Power: A Warming and Singing Flame

The humble beginnings of human control of fire differ less from mutually assured destruction than we might imagine at first glance. The ancients knew flame gave us the power to create, but also to destroy. They express the melancholy nature of this power. Like a child leaving his warm and comforting home in a journey to adulthood, fire presented man with the hard choices and limitations that are the prerequites of freedom. But along with the sadness and consternations of that freedom came joy, and the power to create a world not as it is, but as we wish it to be.

In his prologue to “Henry V,” Shakespeare begins by saying “O for a Muse of fire, that would ascend the brightest heaven of invention.” He is begging the audience’s pardon for being unable to present Henry’s story with anything more than mere words, actors, and flimsy set pieces. He knew reality contains a vastness we will always struggle to wrangle into our vain, weak words and ideas. The bard’s humility should serve as a model for us all.

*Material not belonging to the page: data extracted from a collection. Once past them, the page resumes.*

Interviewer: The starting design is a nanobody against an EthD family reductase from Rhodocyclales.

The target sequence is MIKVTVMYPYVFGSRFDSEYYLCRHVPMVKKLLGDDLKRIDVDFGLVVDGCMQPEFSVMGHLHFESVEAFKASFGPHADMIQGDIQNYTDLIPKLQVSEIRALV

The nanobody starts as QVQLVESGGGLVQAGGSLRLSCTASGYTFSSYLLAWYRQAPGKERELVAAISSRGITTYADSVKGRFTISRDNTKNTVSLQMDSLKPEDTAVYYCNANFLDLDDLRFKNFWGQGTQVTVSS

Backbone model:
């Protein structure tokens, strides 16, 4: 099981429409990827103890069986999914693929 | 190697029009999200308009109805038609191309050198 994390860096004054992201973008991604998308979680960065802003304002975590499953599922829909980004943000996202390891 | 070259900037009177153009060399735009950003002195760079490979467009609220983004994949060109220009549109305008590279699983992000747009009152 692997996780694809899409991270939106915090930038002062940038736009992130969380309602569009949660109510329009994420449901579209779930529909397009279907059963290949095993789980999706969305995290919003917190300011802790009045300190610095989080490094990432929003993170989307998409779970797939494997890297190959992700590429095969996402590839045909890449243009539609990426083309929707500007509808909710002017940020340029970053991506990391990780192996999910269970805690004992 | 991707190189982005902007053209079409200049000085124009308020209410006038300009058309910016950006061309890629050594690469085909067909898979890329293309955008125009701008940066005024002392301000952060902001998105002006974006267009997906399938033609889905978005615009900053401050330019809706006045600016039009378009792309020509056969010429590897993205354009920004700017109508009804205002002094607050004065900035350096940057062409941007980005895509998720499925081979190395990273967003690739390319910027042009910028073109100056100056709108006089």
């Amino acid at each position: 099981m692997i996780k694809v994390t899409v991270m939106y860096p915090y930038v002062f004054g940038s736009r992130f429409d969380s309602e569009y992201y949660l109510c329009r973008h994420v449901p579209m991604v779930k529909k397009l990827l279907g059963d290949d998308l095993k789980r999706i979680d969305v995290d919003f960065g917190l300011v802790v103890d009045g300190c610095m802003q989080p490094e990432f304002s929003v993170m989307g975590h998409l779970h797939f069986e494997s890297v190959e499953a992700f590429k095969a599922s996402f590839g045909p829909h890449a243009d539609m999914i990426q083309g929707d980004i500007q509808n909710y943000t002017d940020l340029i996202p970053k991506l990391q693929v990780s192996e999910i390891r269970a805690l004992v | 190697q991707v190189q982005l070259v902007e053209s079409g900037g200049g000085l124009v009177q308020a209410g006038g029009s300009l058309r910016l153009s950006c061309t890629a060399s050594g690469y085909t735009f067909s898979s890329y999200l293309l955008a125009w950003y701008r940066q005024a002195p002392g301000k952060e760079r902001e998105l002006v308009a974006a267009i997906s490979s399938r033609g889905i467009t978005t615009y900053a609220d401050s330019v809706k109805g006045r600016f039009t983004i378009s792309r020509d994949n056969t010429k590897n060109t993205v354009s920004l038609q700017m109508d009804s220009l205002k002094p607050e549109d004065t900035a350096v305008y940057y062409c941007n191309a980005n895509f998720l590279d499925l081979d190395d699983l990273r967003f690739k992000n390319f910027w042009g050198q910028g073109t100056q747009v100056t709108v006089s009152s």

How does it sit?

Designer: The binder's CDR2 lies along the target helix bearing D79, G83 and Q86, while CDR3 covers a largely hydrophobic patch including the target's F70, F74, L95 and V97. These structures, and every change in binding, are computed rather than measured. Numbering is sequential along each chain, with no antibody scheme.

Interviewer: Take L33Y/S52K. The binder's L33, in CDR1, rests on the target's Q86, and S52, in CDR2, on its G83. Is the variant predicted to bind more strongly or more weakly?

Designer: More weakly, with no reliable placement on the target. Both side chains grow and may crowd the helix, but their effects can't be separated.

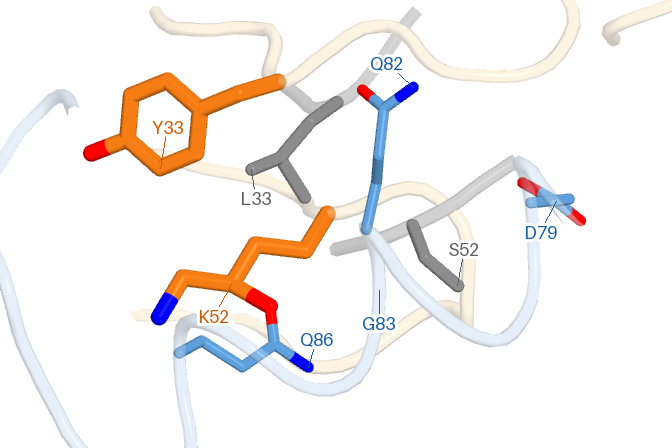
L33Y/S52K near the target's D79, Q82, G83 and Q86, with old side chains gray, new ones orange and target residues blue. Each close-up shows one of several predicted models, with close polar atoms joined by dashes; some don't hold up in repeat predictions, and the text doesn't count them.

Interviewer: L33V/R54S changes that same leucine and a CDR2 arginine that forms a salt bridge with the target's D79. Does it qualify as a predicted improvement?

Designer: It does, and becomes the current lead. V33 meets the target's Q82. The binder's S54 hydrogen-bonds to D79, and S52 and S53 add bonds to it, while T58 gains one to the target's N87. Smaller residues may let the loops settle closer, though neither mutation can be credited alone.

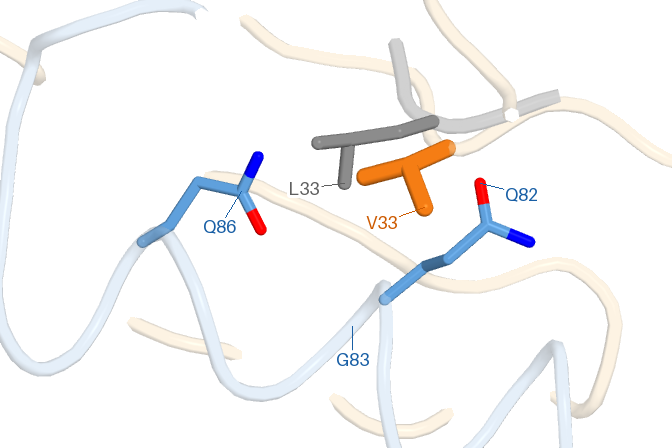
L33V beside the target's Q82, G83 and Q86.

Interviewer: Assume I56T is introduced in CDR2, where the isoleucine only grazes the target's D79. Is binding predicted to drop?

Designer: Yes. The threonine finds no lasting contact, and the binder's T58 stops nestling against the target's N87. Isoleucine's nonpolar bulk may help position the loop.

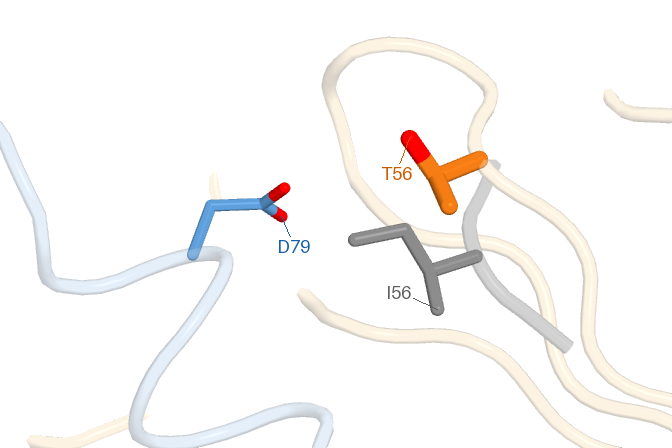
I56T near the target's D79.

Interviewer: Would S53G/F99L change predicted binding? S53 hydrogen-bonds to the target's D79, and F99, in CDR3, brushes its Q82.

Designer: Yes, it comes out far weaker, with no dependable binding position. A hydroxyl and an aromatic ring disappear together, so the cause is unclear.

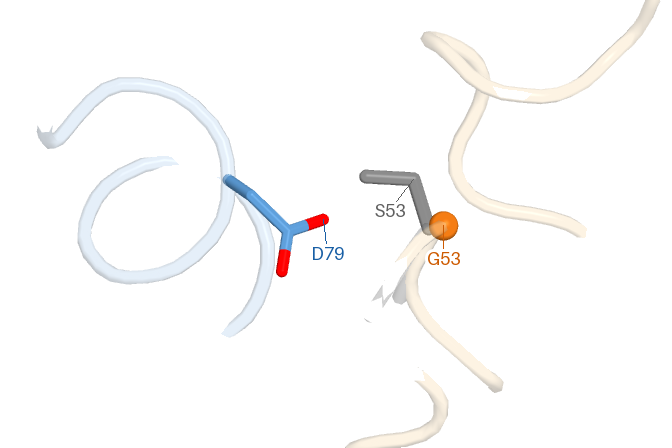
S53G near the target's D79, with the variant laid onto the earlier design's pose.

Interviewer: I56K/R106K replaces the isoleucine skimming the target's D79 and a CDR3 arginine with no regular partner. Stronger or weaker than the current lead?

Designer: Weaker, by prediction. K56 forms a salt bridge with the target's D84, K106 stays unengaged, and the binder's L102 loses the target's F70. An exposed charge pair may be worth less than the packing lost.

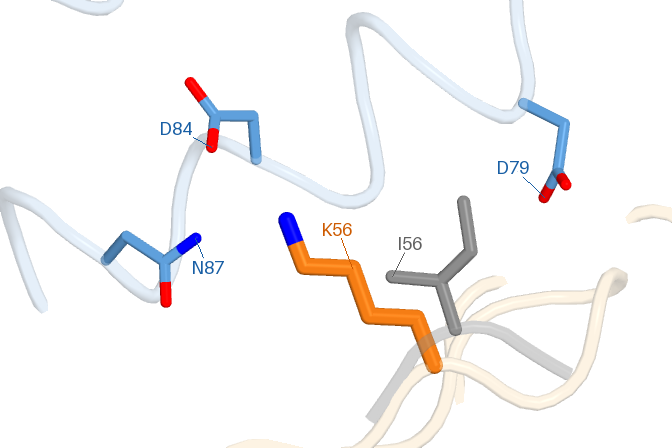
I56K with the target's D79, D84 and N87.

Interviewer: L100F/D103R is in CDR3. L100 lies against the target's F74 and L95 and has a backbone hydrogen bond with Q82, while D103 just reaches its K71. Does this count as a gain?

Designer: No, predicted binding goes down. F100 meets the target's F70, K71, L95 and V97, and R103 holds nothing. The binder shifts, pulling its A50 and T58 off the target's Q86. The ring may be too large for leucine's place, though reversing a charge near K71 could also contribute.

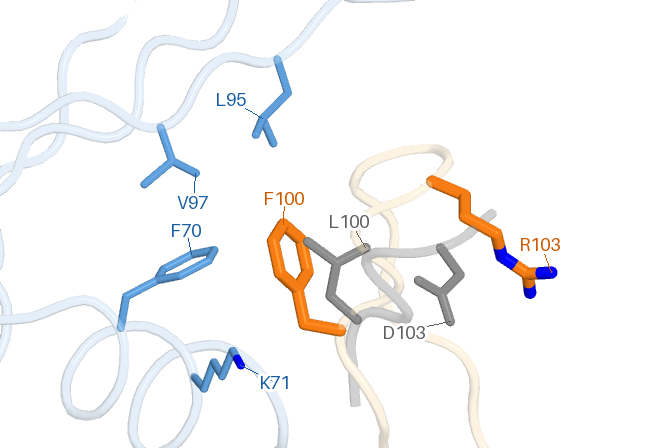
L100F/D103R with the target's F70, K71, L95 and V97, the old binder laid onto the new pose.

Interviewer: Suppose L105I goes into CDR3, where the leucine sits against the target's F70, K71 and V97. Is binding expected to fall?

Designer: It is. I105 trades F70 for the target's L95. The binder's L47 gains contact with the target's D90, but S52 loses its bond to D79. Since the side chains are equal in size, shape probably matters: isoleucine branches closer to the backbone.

Did the discovery of fire have a downside? Of course it did. But it does not lie in the specific harms of one age or another. It is not the scourge of tuberculosis, the cigarette I smoke, or the woman tied to her kitchen. The true downside of fire is power.

Like life itself, fire comes with no instruction manual. But ancient voices mused on its meaning, its imposition of responsibilities. The New York Times was remiss in ignoring the ancient context of its critique of fire. But for those of us who want it, our remote ancestors continue to provide more sage advice regarding the flicker of flames.